The survey engineer must furnish the soils analyst with suitable maps, overlays, and sketches for the plotting of pedological data. After the preparation of a reconnaissance field sheet of an area of several square miles, the soils analyst may require a sketch of a particular site in which many samples are taken for a more detailed study. In the absence of detailed instructions, the surveyor prepares a sketch on a scale of 1 inch = 400 feet and provides ranges and reference points to aid in plotting or tieing in specific positions of auger holes, drill holes, and lines of exposed rock or other pedological features. For plotting the data of a range, cross section, or series of boreholes, the soils analyst may require the surveyor to provide a basic plot on a scale of 1 inch = 100 feet or of 1 inch = 200 feet.

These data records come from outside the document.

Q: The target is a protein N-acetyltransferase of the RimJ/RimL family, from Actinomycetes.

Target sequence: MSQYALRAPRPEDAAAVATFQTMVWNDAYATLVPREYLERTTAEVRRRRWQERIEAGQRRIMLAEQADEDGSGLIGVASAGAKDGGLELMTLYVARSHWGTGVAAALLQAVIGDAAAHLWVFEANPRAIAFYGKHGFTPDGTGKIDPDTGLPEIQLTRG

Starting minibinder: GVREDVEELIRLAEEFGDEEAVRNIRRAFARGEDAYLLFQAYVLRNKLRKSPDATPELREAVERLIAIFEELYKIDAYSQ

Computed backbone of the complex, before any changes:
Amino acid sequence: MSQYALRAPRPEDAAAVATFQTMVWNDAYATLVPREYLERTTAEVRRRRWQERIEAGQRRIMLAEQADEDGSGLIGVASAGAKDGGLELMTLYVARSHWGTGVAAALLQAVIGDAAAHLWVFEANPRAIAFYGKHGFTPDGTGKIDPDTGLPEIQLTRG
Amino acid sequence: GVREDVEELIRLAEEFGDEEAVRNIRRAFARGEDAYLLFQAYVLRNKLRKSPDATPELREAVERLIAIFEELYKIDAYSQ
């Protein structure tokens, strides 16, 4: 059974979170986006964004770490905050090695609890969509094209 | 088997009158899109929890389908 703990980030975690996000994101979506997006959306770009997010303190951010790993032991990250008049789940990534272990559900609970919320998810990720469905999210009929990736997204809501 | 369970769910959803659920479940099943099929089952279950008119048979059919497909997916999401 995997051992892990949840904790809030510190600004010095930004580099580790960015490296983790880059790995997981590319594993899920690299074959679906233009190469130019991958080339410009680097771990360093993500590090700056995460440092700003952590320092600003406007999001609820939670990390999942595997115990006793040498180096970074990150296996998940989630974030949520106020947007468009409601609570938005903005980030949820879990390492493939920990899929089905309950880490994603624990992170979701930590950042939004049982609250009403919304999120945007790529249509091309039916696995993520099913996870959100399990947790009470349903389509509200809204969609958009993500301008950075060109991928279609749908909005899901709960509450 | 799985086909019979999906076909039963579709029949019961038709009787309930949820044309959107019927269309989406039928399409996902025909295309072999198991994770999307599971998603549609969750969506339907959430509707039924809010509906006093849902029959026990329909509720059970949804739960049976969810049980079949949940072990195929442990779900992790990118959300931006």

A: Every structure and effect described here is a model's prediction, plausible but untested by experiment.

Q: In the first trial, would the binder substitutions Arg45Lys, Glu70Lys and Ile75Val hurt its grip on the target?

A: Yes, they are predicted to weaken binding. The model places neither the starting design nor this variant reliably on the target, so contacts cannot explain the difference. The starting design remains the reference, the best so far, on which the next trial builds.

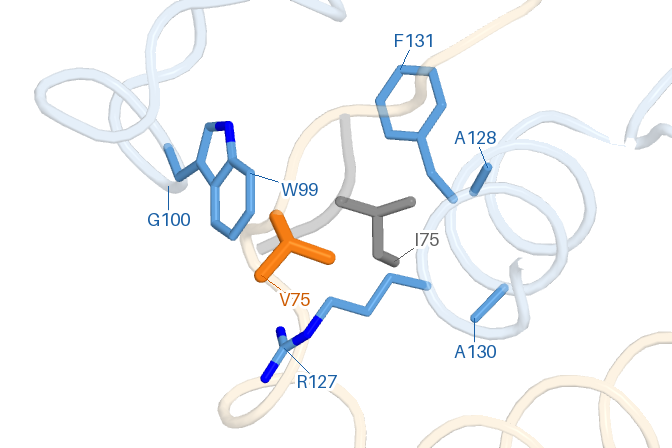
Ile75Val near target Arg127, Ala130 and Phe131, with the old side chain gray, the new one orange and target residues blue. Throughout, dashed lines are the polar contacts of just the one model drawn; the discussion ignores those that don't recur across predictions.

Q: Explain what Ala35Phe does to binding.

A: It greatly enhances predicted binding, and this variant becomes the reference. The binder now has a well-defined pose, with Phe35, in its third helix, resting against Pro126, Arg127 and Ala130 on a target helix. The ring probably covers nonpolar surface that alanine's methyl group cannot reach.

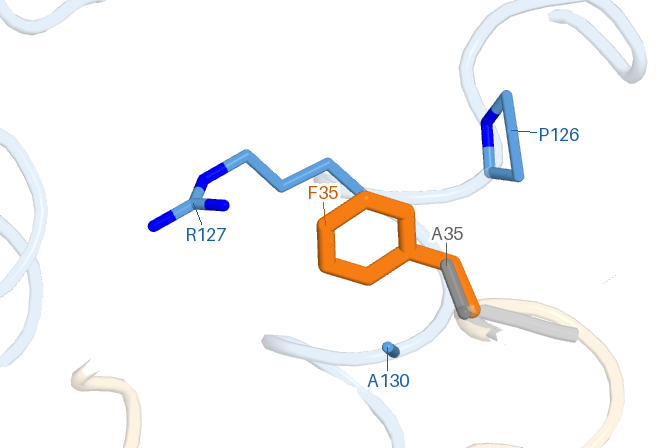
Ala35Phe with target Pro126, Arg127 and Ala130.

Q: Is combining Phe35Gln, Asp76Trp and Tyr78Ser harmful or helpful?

Survey measurements will be conducted accordingly.

The survey of soil conditions at the site of proposed military construction provides information about the nature, extent, and condition of soil layers; the position of the water table; drainage characteristics; and sources of possible construction materials. The survey of soil conditions is vital to both the planning and execution of military construction operations.

2. Condition of soils in place (density and moisture content)

Location, Nature and Classification of Soil Layers

Adequate and economic earthwork and foundation design of a structure can be done only when the types and depths of soil are known. By the classification of the soils (discussed later in this chapter), you can predict the extent of problems concerning drainage, frost action, settlement, stability, and similar factors. While you can estimate the soil characteristics by field observations, for laboratory testing, you should obtain samples of the major soil types as well as less extensive deposits that may conversely influence design.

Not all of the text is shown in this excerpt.